Your task is to copy all of the entries exactly as they are given.
*-*-*
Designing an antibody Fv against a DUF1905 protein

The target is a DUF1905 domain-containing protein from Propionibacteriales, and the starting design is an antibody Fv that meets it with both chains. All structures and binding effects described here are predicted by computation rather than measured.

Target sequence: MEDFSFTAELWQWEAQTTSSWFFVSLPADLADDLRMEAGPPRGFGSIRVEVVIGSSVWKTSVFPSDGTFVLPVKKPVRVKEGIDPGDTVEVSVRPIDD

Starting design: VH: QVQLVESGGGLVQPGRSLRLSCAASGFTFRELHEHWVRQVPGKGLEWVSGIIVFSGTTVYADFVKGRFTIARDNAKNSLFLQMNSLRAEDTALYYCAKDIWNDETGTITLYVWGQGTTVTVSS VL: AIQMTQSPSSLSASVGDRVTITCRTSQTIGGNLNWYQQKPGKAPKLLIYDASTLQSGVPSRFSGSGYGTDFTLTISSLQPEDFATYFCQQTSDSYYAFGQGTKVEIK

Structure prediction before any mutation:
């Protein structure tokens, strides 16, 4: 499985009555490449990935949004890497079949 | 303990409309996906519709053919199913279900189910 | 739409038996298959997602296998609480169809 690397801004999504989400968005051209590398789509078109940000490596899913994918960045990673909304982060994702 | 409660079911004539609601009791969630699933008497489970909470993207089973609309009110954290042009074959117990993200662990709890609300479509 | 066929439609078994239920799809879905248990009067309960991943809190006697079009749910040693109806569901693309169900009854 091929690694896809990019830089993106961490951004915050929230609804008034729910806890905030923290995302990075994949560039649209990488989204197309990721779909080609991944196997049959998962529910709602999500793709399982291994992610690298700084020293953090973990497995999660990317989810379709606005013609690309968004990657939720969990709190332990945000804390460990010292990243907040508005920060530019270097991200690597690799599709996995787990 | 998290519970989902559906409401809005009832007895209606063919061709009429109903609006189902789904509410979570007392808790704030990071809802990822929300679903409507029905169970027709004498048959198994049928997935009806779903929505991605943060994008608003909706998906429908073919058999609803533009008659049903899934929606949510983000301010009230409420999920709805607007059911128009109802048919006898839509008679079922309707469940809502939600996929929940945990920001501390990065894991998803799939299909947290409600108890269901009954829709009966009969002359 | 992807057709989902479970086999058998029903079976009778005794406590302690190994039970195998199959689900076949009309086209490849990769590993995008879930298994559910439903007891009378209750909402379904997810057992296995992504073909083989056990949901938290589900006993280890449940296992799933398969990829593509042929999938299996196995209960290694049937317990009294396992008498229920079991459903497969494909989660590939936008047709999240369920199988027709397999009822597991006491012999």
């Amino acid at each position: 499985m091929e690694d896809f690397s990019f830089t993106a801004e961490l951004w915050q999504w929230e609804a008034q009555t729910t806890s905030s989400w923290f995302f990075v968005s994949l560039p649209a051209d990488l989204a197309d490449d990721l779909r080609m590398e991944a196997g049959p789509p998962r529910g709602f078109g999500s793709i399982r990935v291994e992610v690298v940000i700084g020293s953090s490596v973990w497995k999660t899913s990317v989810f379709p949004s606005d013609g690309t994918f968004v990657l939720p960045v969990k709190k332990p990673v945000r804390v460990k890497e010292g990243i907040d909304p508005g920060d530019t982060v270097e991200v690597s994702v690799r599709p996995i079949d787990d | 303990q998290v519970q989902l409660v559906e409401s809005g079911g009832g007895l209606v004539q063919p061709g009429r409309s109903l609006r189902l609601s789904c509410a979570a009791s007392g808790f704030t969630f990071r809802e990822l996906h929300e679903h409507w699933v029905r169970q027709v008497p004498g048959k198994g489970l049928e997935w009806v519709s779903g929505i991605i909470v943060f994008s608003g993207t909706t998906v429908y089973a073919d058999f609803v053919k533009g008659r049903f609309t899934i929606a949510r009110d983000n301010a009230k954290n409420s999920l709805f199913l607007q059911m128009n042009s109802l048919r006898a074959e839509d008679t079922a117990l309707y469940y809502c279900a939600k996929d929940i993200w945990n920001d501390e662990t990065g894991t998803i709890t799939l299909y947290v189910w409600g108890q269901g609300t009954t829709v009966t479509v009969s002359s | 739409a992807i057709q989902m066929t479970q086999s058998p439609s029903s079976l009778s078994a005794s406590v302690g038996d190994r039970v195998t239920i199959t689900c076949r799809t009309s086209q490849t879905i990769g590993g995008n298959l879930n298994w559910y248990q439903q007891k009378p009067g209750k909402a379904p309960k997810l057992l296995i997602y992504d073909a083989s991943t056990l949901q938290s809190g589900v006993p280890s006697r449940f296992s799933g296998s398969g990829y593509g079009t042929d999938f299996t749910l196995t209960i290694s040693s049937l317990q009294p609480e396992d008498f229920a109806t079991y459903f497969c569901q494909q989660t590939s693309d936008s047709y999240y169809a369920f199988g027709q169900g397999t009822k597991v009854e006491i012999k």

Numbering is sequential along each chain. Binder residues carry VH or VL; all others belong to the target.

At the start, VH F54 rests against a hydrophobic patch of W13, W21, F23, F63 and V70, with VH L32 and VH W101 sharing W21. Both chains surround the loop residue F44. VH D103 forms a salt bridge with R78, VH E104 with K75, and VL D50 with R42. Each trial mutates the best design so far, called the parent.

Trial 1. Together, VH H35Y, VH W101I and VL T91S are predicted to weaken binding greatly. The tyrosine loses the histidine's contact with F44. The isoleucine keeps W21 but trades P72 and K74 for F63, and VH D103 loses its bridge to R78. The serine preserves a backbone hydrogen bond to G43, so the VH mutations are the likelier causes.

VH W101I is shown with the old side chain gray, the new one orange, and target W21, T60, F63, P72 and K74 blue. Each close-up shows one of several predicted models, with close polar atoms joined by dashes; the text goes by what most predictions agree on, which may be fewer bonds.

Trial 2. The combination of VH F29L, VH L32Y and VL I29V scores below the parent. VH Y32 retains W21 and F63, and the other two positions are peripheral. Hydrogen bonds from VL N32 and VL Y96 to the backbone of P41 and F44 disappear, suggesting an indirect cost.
*-*-*
- [Result of the exercise]:
Designing an antibody Fv against a DUF1905 protein

The target is a DUF1905 domain-containing protein from Propionibacteriales, and the starting design is an antibody Fv that meets it with both chains. All structures and binding effects described here are predicted by computation rather than measured.

Target sequence: MEDFSFTAELWQWEAQTTSSWFFVSLPADLADDLRMEAGPPRGFGSIRVEVVIGSSVWKTSVFPSDGTFVLPVKKPVRVKEGIDPGDTVEVSVRPIDD

Starting design: VH: QVQLVESGGGLVQPGRSLRLSCAASGFTFRELHEHWVRQVPGKGLEWVSGIIVFSGTTVYADFVKGRFTIARDNAKNSLFLQMNSLRAEDTALYYCAKDIWNDETGTITLYVWGQGTTVTVSS VL: AIQMTQSPSSLSASVGDRVTITCRTSQTIGGNLNWYQQKPGKAPKLLIYDASTLQSGVPSRFSGSGYGTDFTLTISSLQPEDFATYFCQQTSDSYYAFGQGTKVEIK

Structure prediction before any mutation:
């Protein structure tokens, strides 16, 4: 499985009555490449990935949004890497079949 | 303990409309996906519709053919199913279900189910 | 739409038996298959997602296998609480169809 690397801004999504989400968005051209590398789509078109940000490596899913994918960045990673909304982060994702 | 409660079911004539609601009791969630699933008497489970909470993207089973609309009110954290042009074959117990993200662990709890609300479509 | 066929439609078994239920799809879905248990009067309960991943809190006697079009749910040693109806569901693309169900009854 091929690694896809990019830089993106961490951004915050929230609804008034729910806890905030923290995302990075994949560039649209990488989204197309990721779909080609991944196997049959998962529910709602999500793709399982291994992610690298700084020293953090973990497995999660990317989810379709606005013609690309968004990657939720969990709190332990945000804390460990010292990243907040508005920060530019270097991200690597690799599709996995787990 | 998290519970989902559906409401809005009832007895209606063919061709009429109903609006189902789904509410979570007392808790704030990071809802990822929300679903409507029905169970027709004498048959198994049928997935009806779903929505991605943060994008608003909706998906429908073919058999609803533009008659049903899934929606949510983000301010009230409420999920709805607007059911128009109802048919006898839509008679079922309707469940809502939600996929929940945990920001501390990065894991998803799939299909947290409600108890269901009954829709009966009969002359 | 992807057709989902479970086999058998029903079976009778005794406590302690190994039970195998199959689900076949009309086209490849990769590993995008879930298994559910439903007891009378209750909402379904997810057992296995992504073909083989056990949901938290589900006993280890449940296992799933398969990829593509042929999938299996196995209960290694049937317990009294396992008498229920079991459903497969494909989660590939936008047709999240369920199988027709397999009822597991006491012999």
């Amino acid at each position: 499985m091929e690694d896809f690397s990019f830089t993106a801004e961490l951004w915050q999504w929230e609804a008034q009555t729910t806890s905030s989400w923290f995302f990075v968005s994949l560039p649209a051209d990488l989204a197309d490449d990721l779909r080609m590398e991944a196997g049959p789509p998962r529910g709602f078109g999500s793709i399982r990935v291994e992610v690298v940000i700084g020293s953090s490596v973990w497995k999660t899913s990317v989810f379709p949004s606005d013609g690309t994918f968004v990657l939720p960045v969990k709190k332990p990673v945000r804390v460990k890497e010292g990243i907040d909304p508005g920060d530019t982060v270097e991200v690597s994702v690799r599709p996995i079949d787990d | 303990q998290v519970q989902l409660v559906e409401s809005g079911g009832g007895l209606v004539q063919p061709g009429r409309s109903l609006r189902l609601s789904c509410a979570a009791s007392g808790f704030t969630f990071r809802e990822l996906h929300e679903h409507w699933v029905r169970q027709v008497p004498g048959k198994g489970l049928e997935w009806v519709s779903g929505i991605i909470v943060f994008s608003g993207t909706t998906v429908y089973a073919d058999f609803v053919k533009g008659r049903f609309t899934i929606a949510r009110d983000n301010a009230k954290n409420s999920l709805f199913l607007q059911m128009n042009s109802l048919r006898a074959e839509d008679t079922a117990l309707y469940y809502c279900a939600k996929d929940i993200w945990n920001d501390e662990t990065g894991t998803i709890t799939l299909y947290v189910w409600g108890q269901g609300t009954t829709v009966t479509v009969s002359s | 739409a992807i057709q989902m066929t479970q086999s058998p439609s029903s079976l009778s078994a005794s406590v302690g038996d190994r039970v195998t239920i199959t689900c076949r799809t009309s086209q490849t879905i990769g590993g995008n298959l879930n298994w559910y248990q439903q007891k009378p009067g209750k909402a379904p309960k997810l057992l296995i997602y992504d073909a083989s991943t056990l949901q938290s809190g589900v006993p280890s006697r449940f296992s799933g296998s398969g990829y593509g079009t042929d999938f299996t749910l196995t209960i290694s040693s049937l317990q009294p609480e396992d008498f229920a109806t079991y459903f497969c569901q494909q989660t590939s693309d936008s047709y999240y169809a369920f199988g027709q169900g397999t009822k597991v009854e006491i012999k």

Numbering is sequential along each chain. Binder residues carry VH or VL; all others belong to the target.

At the start, VH F54 rests against a hydrophobic patch of W13, W21, F23, F63 and V70, with VH L32 and VH W101 sharing W21. Both chains surround the loop residue F44. VH D103 forms a salt bridge with R78, VH E104 with K75, and VL D50 with R42. Each trial mutates the best design so far, called the parent.

Trial 1. Together, VH H35Y, VH W101I and VL T91S are predicted to weaken binding greatly. The tyrosine loses the histidine's contact with F44. The isoleucine keeps W21 but trades P72 and K74 for F63, and VH D103 loses its bridge to R78. The serine preserves a backbone hydrogen bond to G43, so the VH mutations are the likelier causes.

VH W101I is shown with the old side chain gray, the new one orange, and target W21, T60, F63, P72 and K74 blue. Each close-up shows one of several predicted models, with close polar atoms joined by dashes; the text goes by what most predictions agree on, which may be fewer bonds.

Trial 2. The combination of VH F29L, VH L32Y and VL I29V scores below the parent. VH Y32 retains W21 and F63, and the other two positions are peripheral. Hydrogen bonds from VL N32 and VL Y96 to the backbone of P41 and F44 disappear, suggesting an indirect cost.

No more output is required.